**Work item**
Return the lines of the listing below exactly as they appear, beginning at the one with "Q: From helix" and stopping after the one with "## Trial 7: position 57"; do not include pictures.

**Exercise input**
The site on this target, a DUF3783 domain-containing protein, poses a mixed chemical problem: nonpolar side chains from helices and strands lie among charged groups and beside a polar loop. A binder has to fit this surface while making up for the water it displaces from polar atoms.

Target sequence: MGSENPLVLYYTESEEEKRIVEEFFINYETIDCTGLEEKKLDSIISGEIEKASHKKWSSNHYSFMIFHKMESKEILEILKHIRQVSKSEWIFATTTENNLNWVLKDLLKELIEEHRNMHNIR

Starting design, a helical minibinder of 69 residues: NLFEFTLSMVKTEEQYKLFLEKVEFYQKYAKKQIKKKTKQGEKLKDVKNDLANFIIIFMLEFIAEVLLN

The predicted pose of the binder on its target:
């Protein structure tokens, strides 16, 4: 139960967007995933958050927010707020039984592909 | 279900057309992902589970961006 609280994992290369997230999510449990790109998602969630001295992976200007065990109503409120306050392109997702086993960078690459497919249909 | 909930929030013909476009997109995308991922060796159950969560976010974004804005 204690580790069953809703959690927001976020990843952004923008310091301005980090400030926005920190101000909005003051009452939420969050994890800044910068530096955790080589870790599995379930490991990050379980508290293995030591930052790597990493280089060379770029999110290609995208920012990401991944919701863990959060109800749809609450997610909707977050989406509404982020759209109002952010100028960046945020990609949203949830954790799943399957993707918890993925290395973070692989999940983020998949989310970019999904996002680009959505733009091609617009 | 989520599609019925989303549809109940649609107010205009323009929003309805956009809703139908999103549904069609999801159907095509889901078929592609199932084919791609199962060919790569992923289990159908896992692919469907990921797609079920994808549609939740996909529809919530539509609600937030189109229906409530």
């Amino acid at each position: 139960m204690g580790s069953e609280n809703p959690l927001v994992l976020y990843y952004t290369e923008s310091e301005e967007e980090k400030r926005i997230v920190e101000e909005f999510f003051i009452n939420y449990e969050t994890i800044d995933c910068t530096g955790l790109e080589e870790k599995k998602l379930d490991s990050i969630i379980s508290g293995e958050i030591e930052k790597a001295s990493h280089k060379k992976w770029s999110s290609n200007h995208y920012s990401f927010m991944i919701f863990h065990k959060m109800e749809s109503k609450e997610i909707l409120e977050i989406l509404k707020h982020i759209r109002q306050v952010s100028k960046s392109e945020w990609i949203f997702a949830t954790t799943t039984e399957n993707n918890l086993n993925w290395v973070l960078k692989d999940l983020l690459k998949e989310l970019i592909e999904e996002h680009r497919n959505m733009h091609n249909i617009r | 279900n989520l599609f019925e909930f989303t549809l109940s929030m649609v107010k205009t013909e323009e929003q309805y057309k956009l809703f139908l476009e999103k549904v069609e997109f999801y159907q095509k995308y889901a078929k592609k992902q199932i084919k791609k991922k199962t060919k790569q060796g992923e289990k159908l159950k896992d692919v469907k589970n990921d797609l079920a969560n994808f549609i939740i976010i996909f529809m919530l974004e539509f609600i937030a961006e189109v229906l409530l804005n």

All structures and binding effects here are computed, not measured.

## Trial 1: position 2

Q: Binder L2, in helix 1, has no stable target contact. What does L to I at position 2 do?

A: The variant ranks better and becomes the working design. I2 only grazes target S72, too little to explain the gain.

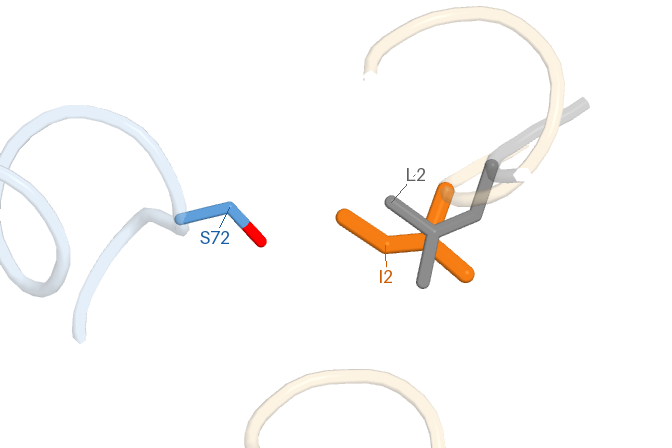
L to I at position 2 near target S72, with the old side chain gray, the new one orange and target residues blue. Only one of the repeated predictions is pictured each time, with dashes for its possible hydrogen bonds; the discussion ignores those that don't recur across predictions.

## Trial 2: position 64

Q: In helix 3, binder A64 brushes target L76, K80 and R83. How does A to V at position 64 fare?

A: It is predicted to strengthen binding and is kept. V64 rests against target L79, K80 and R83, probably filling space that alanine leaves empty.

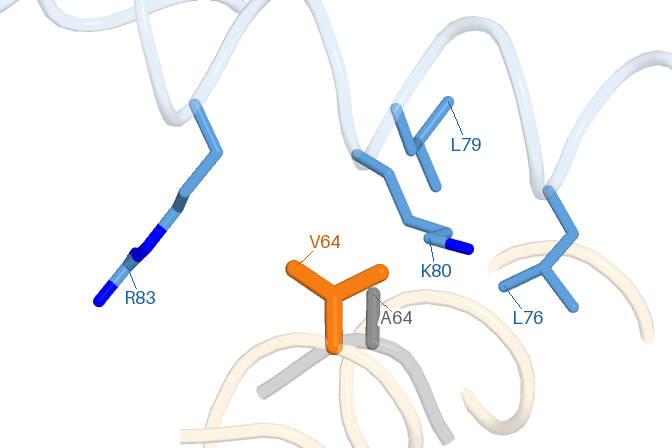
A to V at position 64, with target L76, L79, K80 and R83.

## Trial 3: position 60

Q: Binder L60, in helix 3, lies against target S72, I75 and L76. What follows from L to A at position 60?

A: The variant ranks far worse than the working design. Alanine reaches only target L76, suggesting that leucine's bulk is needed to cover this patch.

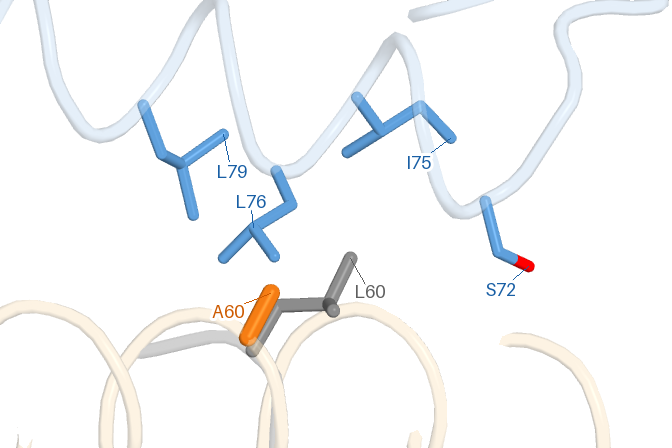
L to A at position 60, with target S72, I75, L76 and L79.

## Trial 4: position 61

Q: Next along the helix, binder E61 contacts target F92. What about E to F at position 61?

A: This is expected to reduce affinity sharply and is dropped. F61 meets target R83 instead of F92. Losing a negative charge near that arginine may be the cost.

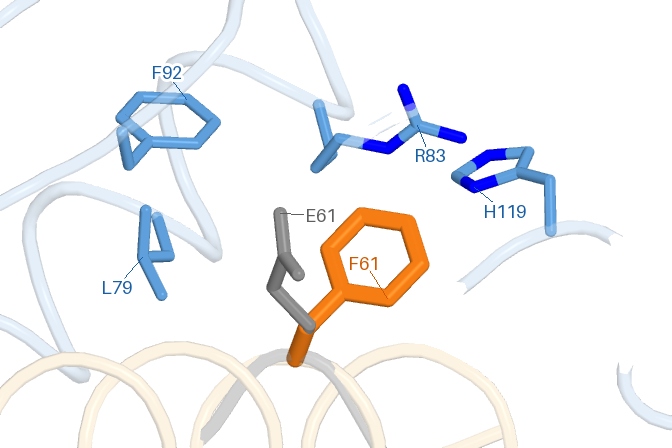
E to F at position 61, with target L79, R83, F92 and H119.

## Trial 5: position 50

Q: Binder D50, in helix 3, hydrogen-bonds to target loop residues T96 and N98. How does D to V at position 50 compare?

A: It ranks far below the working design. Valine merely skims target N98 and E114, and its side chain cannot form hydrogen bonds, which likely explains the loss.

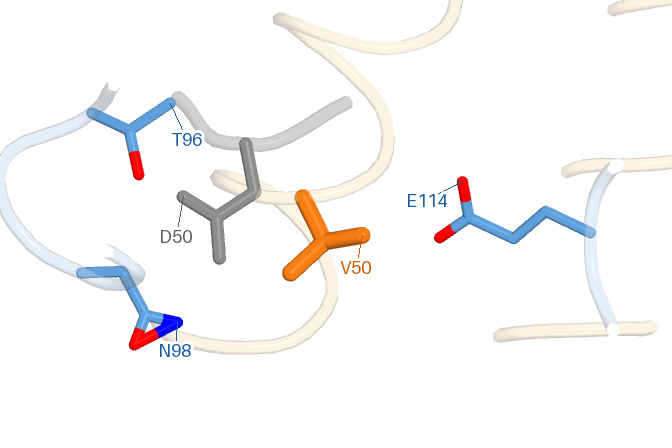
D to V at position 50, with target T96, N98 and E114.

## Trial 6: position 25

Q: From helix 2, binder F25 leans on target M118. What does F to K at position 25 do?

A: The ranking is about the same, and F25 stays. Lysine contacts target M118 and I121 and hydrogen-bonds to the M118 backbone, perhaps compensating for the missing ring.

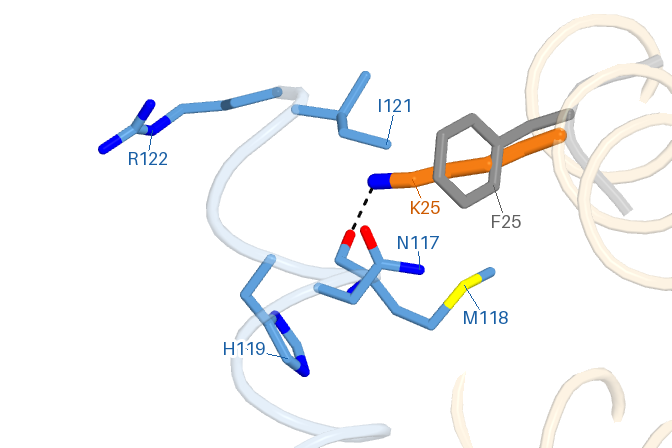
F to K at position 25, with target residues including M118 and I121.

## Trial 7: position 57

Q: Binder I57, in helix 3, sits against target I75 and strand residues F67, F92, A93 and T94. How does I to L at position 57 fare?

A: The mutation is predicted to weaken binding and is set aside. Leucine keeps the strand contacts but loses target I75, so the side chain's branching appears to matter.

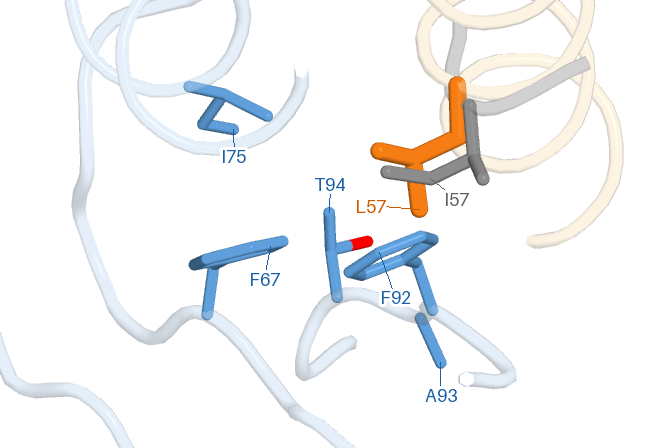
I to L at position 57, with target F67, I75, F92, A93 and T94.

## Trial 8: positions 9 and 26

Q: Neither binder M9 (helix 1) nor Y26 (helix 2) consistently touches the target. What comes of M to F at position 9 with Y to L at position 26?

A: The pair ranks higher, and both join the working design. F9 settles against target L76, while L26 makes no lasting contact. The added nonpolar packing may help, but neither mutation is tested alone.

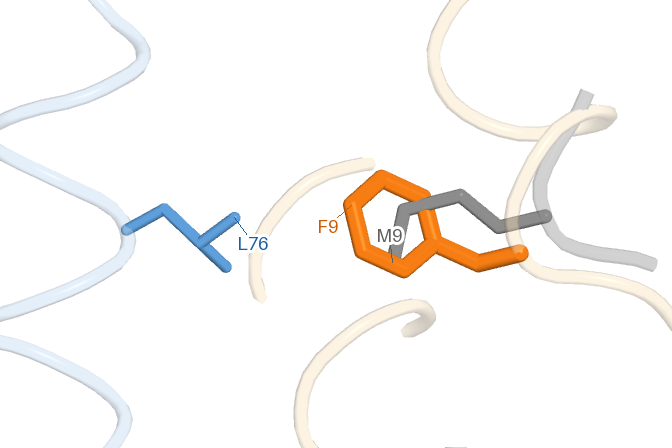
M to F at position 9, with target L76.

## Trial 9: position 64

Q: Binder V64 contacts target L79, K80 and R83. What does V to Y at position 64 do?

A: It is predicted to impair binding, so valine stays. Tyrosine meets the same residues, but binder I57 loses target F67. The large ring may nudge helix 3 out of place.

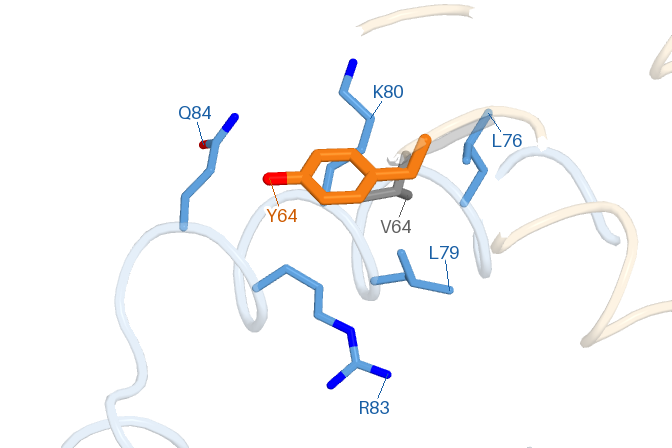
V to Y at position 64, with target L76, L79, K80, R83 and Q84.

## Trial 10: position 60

**Output below**
Q: From helix 2, binder F25 leans on target M118. What does F to K at position 25 do?

A: The ranking is about the same, and F25 stays. Lysine contacts target M118 and I121 and hydrogen-bonds to the M118 backbone, perhaps compensating for the missing ring.

F to K at position 25, with target residues including M118 and I121.

## Trial 7: position 57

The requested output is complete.